### Exercise requirements
Only one stretch of the data is wanted: the line containing "Light-chain Phe32Leu with", the line containing "Problem: Which better", and every line between them, copied exactly.

### Records for the task
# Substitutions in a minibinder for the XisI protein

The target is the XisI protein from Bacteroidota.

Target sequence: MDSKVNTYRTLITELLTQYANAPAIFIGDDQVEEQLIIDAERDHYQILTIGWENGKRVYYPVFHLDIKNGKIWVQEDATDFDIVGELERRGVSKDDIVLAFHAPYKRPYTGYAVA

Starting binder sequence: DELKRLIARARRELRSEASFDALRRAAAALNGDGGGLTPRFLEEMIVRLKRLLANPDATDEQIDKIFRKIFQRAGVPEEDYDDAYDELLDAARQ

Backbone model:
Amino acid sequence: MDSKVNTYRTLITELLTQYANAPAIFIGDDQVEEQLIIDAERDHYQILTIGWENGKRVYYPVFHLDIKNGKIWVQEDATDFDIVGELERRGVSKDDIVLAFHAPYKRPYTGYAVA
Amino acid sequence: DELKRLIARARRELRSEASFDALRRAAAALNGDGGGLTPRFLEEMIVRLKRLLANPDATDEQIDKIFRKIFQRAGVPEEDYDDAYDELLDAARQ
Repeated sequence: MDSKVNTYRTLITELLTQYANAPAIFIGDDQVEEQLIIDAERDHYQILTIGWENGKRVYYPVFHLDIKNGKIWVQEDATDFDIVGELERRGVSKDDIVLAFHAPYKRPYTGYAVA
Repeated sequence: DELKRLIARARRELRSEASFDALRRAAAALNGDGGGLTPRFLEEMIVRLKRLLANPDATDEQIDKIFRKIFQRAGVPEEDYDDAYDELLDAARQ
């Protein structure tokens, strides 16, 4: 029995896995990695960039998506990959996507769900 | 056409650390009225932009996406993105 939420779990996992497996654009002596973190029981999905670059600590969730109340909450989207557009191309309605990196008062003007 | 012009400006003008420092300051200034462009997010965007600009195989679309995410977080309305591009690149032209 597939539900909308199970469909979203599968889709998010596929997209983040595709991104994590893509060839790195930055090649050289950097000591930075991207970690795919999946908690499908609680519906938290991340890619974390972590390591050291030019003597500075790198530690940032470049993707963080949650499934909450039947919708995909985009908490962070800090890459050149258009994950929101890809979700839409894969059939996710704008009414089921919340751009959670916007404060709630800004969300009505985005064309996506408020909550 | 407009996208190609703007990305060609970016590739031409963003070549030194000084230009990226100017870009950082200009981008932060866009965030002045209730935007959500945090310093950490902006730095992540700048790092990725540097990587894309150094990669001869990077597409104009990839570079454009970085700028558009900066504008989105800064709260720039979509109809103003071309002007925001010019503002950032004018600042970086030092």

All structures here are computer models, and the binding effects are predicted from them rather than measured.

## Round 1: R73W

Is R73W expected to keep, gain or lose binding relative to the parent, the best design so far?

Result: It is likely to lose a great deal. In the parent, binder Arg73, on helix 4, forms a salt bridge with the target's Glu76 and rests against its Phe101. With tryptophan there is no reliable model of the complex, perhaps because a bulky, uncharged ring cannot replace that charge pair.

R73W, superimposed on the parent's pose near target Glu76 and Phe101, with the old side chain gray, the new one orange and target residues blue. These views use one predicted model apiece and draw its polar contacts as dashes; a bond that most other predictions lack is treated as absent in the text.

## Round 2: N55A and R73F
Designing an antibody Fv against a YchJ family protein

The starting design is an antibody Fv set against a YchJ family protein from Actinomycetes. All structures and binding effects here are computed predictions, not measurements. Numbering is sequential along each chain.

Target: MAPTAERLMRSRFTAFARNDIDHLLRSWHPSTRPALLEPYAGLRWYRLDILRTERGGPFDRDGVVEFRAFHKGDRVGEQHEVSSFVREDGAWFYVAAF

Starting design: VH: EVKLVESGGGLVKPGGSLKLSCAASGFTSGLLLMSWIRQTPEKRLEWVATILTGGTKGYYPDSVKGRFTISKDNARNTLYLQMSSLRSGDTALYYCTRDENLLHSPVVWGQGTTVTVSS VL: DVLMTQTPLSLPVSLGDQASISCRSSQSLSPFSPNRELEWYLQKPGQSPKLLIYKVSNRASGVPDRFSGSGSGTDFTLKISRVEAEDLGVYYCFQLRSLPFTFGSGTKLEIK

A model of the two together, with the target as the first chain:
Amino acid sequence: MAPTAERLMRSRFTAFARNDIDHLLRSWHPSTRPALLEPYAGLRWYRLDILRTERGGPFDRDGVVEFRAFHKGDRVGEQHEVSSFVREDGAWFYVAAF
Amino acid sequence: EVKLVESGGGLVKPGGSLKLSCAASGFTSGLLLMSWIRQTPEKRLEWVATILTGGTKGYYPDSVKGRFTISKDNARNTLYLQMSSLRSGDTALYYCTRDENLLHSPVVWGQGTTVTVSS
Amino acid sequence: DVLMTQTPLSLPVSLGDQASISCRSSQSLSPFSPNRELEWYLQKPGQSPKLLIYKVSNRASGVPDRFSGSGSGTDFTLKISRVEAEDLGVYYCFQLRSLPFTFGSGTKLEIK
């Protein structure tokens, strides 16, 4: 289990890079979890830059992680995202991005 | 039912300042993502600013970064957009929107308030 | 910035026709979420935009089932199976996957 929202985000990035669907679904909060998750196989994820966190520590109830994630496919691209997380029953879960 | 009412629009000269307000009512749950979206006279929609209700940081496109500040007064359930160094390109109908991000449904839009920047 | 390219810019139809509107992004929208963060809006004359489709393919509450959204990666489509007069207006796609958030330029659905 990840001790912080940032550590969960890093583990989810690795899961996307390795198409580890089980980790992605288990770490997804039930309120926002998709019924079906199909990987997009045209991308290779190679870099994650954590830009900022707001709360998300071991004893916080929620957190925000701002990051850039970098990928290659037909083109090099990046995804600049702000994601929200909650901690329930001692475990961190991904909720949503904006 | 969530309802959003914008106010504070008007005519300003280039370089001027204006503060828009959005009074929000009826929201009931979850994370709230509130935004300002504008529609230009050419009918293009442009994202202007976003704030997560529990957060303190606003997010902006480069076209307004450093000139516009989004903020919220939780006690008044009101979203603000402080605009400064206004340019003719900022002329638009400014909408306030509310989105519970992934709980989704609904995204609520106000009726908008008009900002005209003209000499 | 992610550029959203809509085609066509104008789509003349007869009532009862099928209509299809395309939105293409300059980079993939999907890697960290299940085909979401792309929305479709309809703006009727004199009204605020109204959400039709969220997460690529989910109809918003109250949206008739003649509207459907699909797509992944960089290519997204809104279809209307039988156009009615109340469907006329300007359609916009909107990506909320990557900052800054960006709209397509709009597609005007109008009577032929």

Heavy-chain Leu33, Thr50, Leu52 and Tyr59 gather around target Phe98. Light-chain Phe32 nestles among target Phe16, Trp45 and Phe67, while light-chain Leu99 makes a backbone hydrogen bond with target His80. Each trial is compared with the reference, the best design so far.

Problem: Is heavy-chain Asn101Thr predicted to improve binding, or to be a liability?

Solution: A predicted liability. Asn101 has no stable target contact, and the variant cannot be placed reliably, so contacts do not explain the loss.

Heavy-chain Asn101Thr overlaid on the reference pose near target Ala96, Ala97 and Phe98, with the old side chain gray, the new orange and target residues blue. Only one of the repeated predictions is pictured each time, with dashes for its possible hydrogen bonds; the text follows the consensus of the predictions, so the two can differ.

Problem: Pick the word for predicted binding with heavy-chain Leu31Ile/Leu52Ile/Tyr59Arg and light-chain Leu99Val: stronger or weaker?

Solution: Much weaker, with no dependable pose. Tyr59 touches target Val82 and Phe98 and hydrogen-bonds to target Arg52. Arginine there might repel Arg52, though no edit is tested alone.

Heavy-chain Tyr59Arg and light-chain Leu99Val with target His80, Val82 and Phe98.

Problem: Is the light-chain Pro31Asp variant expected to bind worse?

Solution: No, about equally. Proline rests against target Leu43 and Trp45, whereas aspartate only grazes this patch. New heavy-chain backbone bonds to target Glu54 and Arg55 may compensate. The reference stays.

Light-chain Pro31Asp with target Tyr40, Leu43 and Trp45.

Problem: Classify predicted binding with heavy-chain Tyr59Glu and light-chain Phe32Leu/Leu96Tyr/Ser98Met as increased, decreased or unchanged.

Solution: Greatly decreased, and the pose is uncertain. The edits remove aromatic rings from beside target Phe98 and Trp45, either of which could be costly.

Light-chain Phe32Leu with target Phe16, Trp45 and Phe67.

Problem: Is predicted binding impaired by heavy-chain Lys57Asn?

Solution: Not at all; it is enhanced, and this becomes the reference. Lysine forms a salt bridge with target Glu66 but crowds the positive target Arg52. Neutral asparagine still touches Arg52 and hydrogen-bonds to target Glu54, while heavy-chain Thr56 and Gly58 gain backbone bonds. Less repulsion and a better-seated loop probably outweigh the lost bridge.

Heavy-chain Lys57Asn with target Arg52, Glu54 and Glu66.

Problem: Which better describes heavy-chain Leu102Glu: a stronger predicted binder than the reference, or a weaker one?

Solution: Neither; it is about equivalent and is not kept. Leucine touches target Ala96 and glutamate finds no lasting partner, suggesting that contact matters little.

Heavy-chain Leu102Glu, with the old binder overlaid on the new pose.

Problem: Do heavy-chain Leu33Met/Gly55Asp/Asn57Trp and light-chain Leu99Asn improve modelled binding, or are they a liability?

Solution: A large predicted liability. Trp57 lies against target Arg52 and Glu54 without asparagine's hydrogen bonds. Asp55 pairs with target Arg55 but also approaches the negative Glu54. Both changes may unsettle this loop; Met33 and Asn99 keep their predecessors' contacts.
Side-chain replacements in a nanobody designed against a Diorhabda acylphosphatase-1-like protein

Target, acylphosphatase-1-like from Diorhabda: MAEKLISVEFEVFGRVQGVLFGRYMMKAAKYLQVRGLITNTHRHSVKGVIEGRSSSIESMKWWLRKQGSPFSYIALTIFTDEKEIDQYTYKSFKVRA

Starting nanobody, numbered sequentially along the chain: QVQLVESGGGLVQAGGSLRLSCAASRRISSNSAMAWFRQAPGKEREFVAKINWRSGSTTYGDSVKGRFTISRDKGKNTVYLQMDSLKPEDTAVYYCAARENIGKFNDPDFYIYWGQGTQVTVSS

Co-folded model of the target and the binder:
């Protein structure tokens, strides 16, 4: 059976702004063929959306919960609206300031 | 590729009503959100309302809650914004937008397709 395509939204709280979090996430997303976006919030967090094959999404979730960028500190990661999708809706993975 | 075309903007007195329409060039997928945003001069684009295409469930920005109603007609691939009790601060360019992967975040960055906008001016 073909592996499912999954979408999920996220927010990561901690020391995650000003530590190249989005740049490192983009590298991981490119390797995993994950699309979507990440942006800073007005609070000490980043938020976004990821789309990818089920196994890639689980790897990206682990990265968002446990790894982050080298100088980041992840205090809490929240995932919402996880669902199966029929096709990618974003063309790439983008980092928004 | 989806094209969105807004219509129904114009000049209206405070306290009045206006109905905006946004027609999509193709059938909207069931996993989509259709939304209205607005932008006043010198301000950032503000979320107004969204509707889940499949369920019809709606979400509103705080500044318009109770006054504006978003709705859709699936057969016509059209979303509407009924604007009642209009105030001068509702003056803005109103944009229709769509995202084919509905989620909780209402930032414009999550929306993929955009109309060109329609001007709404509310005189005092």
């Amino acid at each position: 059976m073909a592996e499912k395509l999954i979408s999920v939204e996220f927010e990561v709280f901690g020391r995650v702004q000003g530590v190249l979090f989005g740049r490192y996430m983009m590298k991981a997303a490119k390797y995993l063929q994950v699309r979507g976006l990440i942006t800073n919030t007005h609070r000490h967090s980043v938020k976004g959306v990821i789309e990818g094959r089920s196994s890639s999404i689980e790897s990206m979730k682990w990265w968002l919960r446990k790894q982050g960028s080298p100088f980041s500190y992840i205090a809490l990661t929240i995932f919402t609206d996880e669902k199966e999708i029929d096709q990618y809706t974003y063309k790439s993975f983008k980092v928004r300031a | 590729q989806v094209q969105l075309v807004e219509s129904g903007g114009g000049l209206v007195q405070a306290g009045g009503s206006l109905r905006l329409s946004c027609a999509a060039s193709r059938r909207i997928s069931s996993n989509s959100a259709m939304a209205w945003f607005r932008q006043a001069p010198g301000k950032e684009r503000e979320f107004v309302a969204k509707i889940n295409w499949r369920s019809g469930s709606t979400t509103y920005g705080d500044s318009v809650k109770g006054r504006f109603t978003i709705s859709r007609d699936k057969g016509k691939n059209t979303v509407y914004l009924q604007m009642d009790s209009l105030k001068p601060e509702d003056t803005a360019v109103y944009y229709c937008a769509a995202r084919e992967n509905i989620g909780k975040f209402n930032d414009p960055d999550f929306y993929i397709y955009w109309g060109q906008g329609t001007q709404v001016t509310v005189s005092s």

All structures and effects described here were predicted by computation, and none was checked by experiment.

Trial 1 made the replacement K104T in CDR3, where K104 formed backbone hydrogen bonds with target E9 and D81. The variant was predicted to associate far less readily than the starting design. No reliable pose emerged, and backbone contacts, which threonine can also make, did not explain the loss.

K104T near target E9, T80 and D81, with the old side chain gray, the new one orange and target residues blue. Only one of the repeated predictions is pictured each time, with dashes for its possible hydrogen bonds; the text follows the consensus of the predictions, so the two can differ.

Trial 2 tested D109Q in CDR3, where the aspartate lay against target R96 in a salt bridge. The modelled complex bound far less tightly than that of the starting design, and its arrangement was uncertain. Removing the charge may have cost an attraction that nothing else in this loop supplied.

### Response box
Light-chain Phe32Leu with target Phe16, Trp45 and Phe67.

Problem: Is predicted binding impaired by heavy-chain Lys57Asn?

Solution: Not at all; it is enhanced, and this becomes the reference. Lysine forms a salt bridge with target Glu66 but crowds the positive target Arg52. Neutral asparagine still touches Arg52 and hydrogen-bonds to target Glu54, while heavy-chain Thr56 and Gly58 gain backbone bonds. Less repulsion and a better-seated loop probably outweigh the lost bridge.

Heavy-chain Lys57Asn with target Arg52, Glu54 and Glu66.

Problem: Which better describes heavy-chain Leu102Glu: a stronger predicted binder than the reference, or a weaker one?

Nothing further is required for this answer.